** Opening Supplied records block **

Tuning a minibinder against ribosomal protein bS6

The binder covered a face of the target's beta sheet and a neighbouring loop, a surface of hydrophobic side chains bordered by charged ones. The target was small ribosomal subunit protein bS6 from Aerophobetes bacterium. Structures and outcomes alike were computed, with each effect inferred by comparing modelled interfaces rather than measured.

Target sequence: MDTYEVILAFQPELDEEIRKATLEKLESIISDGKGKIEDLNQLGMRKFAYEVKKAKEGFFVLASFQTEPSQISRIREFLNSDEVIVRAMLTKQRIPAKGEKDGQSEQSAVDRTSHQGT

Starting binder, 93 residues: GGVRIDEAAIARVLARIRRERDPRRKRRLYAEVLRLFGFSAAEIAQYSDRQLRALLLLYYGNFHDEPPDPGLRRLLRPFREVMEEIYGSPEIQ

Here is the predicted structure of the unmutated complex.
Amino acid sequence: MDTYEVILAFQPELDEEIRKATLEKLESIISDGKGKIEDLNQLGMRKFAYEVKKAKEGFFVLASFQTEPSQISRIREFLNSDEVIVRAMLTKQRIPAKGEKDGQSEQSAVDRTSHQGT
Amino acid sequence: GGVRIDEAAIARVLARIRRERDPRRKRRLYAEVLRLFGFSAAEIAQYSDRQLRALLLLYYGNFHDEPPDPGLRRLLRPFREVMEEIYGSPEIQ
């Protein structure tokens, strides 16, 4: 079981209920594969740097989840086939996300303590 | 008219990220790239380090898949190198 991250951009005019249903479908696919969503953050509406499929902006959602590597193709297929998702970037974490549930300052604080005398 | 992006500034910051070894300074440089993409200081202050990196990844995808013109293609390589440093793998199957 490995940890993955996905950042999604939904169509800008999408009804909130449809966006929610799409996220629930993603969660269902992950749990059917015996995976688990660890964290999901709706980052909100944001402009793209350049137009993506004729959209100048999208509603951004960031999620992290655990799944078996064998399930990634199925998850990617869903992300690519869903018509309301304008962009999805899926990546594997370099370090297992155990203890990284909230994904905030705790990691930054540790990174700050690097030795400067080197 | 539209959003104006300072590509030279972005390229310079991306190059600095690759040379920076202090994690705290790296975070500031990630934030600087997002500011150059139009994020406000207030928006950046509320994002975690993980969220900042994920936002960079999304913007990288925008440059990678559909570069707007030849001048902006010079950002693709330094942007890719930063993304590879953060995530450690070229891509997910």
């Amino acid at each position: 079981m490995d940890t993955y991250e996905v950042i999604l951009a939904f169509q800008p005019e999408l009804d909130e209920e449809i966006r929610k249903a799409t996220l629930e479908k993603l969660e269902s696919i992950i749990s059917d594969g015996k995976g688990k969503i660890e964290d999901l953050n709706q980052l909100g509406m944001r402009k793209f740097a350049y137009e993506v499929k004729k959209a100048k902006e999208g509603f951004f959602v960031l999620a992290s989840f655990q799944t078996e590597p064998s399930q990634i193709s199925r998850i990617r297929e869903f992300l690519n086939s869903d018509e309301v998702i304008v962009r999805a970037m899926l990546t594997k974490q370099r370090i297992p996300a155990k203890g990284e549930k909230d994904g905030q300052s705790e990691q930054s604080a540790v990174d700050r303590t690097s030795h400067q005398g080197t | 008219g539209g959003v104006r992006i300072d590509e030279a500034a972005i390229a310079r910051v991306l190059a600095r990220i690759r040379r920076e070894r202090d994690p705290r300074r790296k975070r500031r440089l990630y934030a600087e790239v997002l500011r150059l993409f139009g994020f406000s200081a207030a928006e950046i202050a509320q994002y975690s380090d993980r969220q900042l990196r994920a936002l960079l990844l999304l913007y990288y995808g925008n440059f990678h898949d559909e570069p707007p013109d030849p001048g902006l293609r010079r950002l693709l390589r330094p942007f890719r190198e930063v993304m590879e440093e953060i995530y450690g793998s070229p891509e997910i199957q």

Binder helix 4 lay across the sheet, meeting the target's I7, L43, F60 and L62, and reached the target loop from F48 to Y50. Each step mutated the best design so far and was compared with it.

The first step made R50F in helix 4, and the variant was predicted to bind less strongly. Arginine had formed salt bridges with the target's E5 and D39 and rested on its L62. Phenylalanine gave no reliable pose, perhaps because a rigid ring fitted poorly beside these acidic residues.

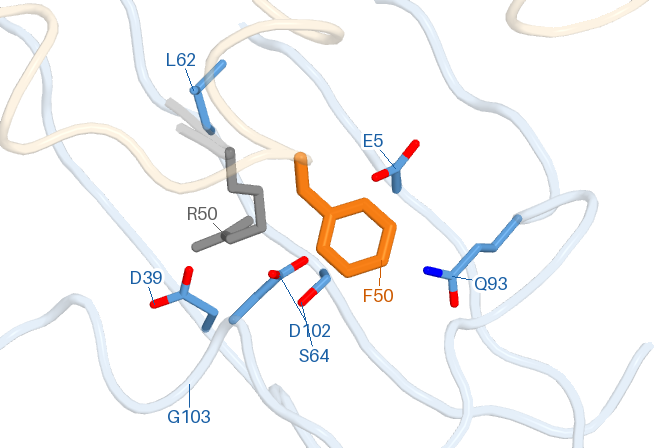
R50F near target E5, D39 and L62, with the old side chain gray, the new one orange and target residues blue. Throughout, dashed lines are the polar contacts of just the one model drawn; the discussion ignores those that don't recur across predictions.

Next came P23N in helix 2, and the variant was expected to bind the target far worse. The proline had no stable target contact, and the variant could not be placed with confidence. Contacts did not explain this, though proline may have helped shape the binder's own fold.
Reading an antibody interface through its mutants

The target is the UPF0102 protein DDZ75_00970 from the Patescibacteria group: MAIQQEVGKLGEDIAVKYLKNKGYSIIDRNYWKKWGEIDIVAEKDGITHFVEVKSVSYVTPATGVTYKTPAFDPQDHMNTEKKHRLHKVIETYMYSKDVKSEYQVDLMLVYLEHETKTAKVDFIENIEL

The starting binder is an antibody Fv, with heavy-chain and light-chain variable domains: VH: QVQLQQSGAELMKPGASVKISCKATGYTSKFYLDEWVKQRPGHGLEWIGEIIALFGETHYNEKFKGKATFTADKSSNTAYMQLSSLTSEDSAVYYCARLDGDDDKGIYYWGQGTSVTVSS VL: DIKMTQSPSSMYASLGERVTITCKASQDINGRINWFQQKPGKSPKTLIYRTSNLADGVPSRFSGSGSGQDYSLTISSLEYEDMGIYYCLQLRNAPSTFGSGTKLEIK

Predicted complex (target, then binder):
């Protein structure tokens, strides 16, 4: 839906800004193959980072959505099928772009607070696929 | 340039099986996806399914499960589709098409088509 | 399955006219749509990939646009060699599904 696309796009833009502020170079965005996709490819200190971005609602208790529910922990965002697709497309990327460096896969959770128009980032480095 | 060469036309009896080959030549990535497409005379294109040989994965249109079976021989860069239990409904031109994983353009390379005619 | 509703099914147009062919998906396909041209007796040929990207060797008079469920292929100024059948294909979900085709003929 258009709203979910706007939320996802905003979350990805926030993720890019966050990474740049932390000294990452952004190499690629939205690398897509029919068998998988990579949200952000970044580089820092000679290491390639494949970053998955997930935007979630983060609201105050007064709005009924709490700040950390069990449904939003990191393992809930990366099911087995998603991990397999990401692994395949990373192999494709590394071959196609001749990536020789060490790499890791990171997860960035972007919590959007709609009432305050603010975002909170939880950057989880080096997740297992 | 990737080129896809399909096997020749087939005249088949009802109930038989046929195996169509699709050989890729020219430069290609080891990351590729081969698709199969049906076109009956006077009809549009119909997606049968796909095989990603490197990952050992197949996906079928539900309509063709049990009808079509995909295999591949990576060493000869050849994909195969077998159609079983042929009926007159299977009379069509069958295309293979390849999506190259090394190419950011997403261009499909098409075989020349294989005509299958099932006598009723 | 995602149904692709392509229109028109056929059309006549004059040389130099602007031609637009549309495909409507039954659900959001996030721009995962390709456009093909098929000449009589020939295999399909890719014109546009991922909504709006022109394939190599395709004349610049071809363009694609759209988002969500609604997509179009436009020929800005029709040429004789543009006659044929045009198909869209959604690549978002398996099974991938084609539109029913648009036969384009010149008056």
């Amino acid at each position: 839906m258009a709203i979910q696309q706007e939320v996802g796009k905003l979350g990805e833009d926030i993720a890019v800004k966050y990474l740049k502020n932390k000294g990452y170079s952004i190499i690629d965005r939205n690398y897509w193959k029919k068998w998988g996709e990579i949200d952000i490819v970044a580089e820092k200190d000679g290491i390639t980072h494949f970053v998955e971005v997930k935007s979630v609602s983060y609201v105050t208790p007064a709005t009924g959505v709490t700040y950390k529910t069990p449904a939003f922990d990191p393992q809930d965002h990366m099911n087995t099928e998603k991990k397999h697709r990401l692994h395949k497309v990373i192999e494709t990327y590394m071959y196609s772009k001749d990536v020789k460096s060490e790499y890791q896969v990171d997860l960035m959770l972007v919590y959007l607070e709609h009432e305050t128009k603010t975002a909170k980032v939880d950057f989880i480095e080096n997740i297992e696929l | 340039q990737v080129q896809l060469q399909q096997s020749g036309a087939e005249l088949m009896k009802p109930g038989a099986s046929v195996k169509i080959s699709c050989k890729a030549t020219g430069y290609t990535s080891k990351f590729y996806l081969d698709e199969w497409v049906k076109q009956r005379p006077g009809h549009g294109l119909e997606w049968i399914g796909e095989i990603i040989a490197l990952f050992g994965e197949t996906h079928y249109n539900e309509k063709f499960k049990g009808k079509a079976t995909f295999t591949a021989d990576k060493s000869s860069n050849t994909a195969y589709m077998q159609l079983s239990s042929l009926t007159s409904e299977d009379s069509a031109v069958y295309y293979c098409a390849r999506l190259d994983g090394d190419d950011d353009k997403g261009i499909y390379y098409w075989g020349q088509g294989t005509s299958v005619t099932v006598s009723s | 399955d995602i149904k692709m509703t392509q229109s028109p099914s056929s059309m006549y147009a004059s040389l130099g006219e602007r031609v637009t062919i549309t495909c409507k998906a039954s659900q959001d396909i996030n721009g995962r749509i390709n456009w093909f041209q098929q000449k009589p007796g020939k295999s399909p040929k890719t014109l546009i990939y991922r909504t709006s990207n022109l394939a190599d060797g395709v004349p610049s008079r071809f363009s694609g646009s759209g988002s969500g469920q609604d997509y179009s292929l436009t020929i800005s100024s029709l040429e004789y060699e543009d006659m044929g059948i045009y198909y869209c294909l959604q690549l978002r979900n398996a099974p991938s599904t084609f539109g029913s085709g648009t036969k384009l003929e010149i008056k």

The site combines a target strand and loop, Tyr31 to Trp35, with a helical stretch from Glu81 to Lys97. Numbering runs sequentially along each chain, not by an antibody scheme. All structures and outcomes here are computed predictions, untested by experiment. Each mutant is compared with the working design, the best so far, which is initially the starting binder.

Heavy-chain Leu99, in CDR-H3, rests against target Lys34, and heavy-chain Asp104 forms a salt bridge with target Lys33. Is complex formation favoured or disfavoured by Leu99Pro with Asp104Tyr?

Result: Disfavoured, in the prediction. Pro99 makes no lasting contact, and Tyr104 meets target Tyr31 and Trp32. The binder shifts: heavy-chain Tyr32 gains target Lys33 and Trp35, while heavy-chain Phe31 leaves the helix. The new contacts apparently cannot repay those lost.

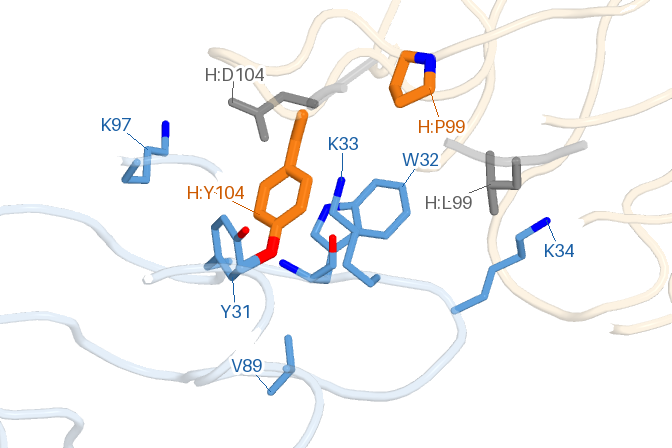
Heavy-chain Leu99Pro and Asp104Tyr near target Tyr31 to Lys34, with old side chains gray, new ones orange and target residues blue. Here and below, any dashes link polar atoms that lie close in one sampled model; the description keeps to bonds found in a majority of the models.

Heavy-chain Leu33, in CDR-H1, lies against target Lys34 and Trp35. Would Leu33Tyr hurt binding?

** Closing Supplied records block **

** Work order **
Go through the records and report each line that contains "loop".

** Problem solution **
The binder covered a face of the target's beta sheet and a neighbouring loop, a surface of hydrophobic side chains bordered by charged ones. The target was small ribosomal subunit protein bS6 from Aerophobetes bacterium. Structures and outcomes alike were computed, with each effect inferred by comparing modelled interfaces rather than measured.
Binder helix 4 lay across the sheet, meeting the target's I7, L43, F60 and L62, and reached the target loop from F48 to Y50. Each step mutated the best design so far and was compared with it.
The site combines a target strand and loop, Tyr31 to Trp35, with a helical stretch from Glu81 to Lys97. Numbering runs sequentially along each chain, not by an antibody scheme. All structures and outcomes here are computed predictions, untested by experiment. Each mutant is compared with the working design, the best so far, which is initially the starting binder.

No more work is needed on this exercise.